At what point does one say, “Okay, I have enough. I have everything that I could possibly have. I can’t have it all, so I have enough?”.
When you make sacrifices in your life, how do you choose what to sacrifice? I am interested, because I don’t recall making that choice. I recall making the next best choice in my life based upon options available to me at the time, but I don’t recall actively choosing exactly what I will sacrifice. Maybe that’s why I have moved 17 times in 17 years. Next best thing in front of me.
I did, however, choose what I will have professionally. I have exactly what I willed to have in my career. The rest, I left up to fate. I think that life, society, or whatever, teaches us that some things in our life, those personal life things we covet, are “up to fate”, and others are of our own making. Is that true?
I certainly have control over my professional life. I can certainly will that, and have absolute control over it. But what about the rest? What about family? What about relationships? Can you choose that? Or does it just happen? Do you take what life puts in front of you, or do you go after it the same way you go after your professional career? I was taught that those types of things just “happen”, and you “make” your professional life happen.
What do you do when those things that are supposed to “just happen” do not happen? What do you do when you wake up and realize, “Hey, I chose the career, I chose exactly what would happen, and I suppose I assumed the rest would happen on its own, because that’s what I was taught?”… What do you do when you wake up and realize, “Hell, I have everything and more that I could ever need and want, but god, it sucks to not have someone to give it to?” Traveling alone sucks. Have you ever done that? I do it all the time. Going to the park alone sucks. Been there? Going to a movie alone sucks. Done that?

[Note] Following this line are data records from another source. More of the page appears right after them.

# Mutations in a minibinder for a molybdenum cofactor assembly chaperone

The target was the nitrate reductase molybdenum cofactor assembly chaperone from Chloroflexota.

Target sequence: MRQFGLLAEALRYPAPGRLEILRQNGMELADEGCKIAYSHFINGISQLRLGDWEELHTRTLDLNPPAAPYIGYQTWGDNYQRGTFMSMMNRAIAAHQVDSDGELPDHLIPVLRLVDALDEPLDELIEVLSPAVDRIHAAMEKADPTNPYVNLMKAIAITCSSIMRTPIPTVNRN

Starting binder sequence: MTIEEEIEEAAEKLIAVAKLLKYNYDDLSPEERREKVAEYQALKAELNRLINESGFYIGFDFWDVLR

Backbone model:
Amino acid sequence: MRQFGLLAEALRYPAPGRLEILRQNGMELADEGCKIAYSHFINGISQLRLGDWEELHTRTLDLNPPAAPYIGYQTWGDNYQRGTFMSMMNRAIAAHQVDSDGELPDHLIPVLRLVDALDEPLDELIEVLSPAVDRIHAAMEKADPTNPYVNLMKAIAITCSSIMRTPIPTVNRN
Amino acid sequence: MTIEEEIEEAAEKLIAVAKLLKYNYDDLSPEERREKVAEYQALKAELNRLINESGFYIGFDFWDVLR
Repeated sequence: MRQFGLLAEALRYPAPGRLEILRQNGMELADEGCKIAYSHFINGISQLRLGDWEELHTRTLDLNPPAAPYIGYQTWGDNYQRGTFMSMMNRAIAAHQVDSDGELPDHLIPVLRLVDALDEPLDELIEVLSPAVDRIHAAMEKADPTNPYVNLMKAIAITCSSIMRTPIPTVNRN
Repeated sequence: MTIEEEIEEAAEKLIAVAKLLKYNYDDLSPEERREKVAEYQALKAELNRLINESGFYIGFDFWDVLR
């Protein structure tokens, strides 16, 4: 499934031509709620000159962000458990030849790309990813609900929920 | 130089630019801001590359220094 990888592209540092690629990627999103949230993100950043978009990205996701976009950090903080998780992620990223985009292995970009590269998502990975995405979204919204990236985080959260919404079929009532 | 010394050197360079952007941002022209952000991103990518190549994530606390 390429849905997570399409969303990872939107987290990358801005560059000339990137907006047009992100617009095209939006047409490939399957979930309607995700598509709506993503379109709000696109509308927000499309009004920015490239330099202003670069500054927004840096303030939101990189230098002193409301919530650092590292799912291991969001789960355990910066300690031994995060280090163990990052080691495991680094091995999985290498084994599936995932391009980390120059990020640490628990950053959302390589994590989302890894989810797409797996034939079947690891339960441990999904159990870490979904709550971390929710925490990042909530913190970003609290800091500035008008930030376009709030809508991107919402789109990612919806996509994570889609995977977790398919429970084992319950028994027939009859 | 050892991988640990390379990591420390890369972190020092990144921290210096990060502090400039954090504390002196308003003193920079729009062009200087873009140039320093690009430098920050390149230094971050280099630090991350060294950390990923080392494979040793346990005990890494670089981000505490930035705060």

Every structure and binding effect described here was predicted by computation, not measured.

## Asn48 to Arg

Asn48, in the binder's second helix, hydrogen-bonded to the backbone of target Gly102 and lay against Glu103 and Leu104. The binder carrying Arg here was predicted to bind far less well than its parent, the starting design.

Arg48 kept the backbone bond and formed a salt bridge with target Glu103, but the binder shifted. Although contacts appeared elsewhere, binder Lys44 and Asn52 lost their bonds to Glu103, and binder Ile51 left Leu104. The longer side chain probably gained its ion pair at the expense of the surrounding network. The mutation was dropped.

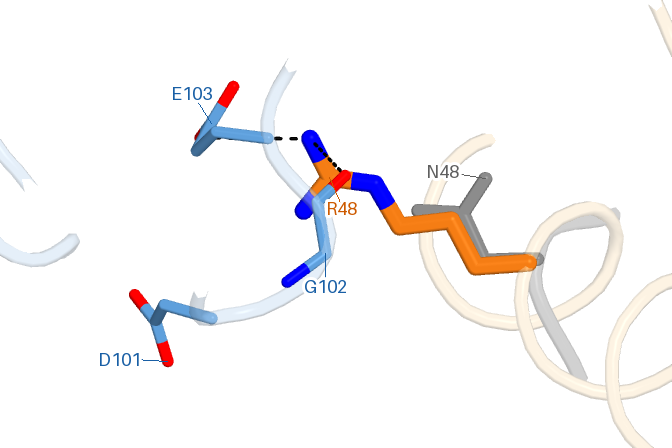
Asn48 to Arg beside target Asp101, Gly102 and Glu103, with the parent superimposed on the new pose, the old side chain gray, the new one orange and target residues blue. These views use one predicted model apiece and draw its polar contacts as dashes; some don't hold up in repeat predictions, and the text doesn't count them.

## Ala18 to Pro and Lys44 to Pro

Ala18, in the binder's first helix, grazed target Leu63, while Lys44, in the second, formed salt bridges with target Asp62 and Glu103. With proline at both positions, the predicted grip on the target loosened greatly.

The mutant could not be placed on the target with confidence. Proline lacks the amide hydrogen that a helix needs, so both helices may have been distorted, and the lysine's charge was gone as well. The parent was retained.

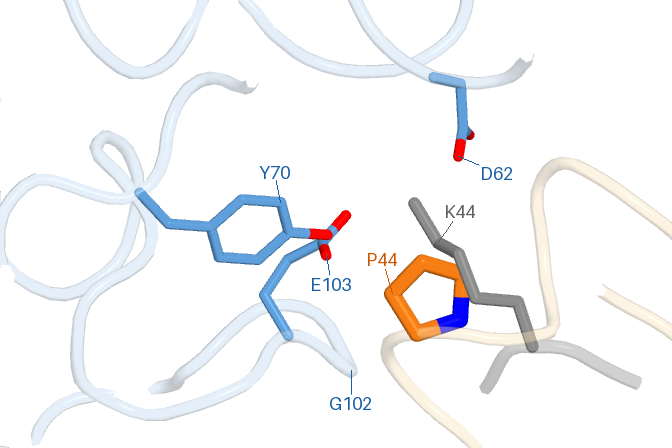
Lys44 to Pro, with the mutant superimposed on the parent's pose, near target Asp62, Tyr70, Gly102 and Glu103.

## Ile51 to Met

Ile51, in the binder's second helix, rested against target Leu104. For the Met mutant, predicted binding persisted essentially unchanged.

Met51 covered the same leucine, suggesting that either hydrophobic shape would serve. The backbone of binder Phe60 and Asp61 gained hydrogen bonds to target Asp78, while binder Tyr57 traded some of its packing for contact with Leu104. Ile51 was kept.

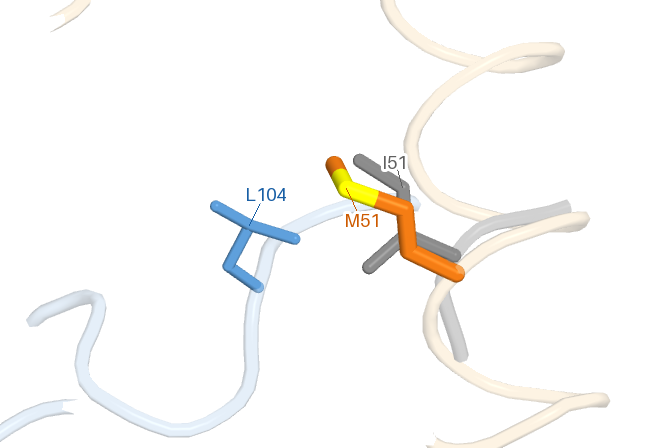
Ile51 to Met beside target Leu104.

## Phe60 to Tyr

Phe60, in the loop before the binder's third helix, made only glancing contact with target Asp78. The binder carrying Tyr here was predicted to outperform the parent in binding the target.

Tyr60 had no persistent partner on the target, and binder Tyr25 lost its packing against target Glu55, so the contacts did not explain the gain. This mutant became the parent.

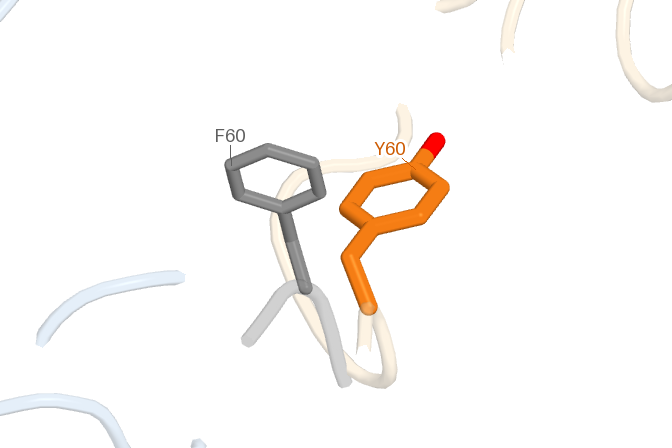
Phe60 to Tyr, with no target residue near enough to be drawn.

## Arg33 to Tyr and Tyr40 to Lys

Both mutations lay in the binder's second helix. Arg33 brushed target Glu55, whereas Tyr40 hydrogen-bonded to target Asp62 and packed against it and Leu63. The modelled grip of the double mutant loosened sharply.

Who says that there is “someone out there” for each of us? I have many friends, friends of the family, who have spent their entire life alone. No God, no One, guarantees that “that person” is out there. Look at the people who spend their life alone, thinking that life was going to make “fate” happen. What happened to them? I think that we were sold a crock of shit.
There is a spectrum. It is the spectrum of compatibility. The reality is that there is always someone more compatible with us than the one we are currently with. We choose the point at which we are willing to settle on the compatibility spectrum. Okay, so I chose crap for compatibility. Two times. I admit that. :-) But, the obvious statement is that I was willing to settle, because someone was willing to settle with me. Live and learn.
So, what does one do when one realizes one has so much to share, and one has no one to share it with? What do you do? Work out like crazy? Starve yourself to death? Go to a bar? Find some hobbies and join groups? Look online?
My generation is the loneliest generation. We have the greatest number of portals in which to communicate with others, and yet we find ourselves incredibly lonely, marrying poorly, divorcing early, and sharing children with others. That’s a whole other story, as to why we do this as opposed to our grandparents, so I won’t go into that here.
Anyway, the point is, at what point did you realize that you were leaving your “choices” to fate, and what did you do about them? Did you just continue to “hope” that fate would work? Or did you do something specific to “will” those things to happen that we were always taught we had no control over?
Did you give up your money? Did you give up your life? What did you sacrifice to finally have exactly what you wanted, but were told it was left to fate?
What did you sacrifice from fate that you wanted within your control? Did you sacrifice the relationship, the family, for the career? How did you determine which made the cut?
I can’t figure that one out. Life is complicated; and I guess, that’s what keeps us going. But at some point, you just sigh, and say to yourself, “How much money and professional success is enough to pretend that nothing else matters?”